Whenever I started to write some posts in my blog few days ago, there is a captivation of writing more and more. Love stories would be very dull to talk about :P so I might come up with this post of 'Future-Muslim Doctors'


Honestly, being an apprentice of a physician-to-be/ fresh first-year student is not easy. It takes a lot and a long road to be what you wish for. I am almost coming to an end of a semester 2, yet I feel like I have been studying for the friggin 6 years =,=" What can you expect? Lots of bio! You'll examine the the human body. How does it develop? How is it composed? How does it function? Subjects like Anatomy, Physiology, Histology, Biochemistry, Embryology consist of basic sciences and this time around (2nd sem) we learn about pathology (disease) and treatment, my favourite subjects : Pharmacology where you learn about the science of medications. There are medications for just about anything, whether it's a headache or something more serious. Sometimes I love to imagine myself in a 7-year time which you get to prescribe the patients medications and when people around you are coming down to a disease, you immediately know what to prescribe for the first line of treatment.
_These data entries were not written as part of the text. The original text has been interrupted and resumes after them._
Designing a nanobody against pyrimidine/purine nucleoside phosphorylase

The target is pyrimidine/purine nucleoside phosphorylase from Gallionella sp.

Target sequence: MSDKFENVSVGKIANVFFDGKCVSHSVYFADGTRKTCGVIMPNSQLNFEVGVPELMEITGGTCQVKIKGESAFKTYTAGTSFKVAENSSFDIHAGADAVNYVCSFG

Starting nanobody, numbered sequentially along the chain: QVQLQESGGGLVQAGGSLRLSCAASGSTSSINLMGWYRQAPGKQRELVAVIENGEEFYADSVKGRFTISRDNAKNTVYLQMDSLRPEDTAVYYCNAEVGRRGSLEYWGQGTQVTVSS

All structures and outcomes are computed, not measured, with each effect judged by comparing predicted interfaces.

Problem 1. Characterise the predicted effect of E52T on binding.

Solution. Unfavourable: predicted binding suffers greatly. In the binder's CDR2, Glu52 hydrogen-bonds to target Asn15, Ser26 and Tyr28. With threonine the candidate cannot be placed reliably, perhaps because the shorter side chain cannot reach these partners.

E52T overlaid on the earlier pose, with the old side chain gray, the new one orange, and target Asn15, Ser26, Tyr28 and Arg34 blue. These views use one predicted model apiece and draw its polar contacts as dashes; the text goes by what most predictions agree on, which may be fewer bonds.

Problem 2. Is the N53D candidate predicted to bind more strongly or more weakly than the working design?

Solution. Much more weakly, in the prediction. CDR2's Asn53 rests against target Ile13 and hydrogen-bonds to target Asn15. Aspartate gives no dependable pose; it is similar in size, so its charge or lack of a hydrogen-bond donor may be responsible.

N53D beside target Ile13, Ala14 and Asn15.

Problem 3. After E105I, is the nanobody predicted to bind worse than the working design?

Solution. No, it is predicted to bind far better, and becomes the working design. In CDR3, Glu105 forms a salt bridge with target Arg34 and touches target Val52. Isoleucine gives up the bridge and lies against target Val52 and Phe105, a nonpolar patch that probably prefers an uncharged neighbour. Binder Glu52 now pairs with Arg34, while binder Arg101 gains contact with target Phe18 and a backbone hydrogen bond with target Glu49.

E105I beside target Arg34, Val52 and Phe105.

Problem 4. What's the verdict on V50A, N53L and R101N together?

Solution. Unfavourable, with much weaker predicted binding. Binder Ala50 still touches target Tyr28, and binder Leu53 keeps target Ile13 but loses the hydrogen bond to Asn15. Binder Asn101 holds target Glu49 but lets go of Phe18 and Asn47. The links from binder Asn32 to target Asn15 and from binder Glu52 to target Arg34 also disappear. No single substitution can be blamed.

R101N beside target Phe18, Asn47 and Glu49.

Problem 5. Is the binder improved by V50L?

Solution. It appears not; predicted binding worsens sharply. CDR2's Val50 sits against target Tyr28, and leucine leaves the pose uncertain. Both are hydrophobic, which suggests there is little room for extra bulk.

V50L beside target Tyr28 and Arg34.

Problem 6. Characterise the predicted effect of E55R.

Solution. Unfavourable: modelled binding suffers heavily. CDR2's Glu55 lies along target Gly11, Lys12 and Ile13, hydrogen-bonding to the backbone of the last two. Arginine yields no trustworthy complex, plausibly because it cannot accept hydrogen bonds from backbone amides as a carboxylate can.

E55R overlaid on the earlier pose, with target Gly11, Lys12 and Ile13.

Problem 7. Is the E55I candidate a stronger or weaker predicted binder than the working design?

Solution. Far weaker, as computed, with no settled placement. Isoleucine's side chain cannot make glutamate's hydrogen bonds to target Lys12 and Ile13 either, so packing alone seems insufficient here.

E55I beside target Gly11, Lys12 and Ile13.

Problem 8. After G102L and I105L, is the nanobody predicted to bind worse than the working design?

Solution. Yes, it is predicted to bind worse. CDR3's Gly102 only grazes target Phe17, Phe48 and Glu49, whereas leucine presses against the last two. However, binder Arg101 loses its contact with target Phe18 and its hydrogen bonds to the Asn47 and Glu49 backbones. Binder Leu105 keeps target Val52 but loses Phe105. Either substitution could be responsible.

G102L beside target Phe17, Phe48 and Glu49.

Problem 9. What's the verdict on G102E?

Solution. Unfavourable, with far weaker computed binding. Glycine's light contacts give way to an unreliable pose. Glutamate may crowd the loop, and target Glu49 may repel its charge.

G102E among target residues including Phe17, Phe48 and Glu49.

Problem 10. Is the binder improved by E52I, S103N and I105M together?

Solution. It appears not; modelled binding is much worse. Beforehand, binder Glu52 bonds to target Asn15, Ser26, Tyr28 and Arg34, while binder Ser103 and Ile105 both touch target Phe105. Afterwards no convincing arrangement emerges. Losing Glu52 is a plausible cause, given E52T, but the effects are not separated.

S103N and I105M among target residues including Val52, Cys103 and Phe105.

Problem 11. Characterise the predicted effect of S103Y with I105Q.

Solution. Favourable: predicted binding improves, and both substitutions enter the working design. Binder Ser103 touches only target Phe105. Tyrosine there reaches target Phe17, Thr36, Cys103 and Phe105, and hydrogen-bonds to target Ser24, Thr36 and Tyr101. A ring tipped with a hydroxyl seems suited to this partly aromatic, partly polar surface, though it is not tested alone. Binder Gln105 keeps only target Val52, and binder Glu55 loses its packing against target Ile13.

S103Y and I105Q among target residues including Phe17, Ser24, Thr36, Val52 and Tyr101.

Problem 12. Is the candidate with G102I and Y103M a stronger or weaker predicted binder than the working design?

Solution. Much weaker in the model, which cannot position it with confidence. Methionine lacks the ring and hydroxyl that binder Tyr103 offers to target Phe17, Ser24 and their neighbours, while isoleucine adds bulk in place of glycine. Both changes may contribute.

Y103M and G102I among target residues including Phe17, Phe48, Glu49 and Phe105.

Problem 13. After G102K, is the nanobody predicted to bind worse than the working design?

Doesn't it good to know knowledge which not everyone knows? : D Next fav is Pathology, you will learn the science of disease, especially the changes in structure and function causing or caused by disease. You'll know the prognosis of a certain disease and lots more. Interesting ey? : D And finally, it's physiology, I always remind myself to understand this at the tips of my fingers in order to 'know your body well' . You wouldnt like something if you don't know it deeper right? So does this, if you don't know the core basic of the physiology of your body, how would you love it? how would you take good care of your body? I think every medical student could learn this but the outcome of producing qualified-muslim doctors isn't that easy, you need a strong Islamic faith.



'so, you are going to become a doctor'? this question i am certain that, has been asked by people around. But, have you ever thought of what kind of attitude to potray actions of a good muslim doctor?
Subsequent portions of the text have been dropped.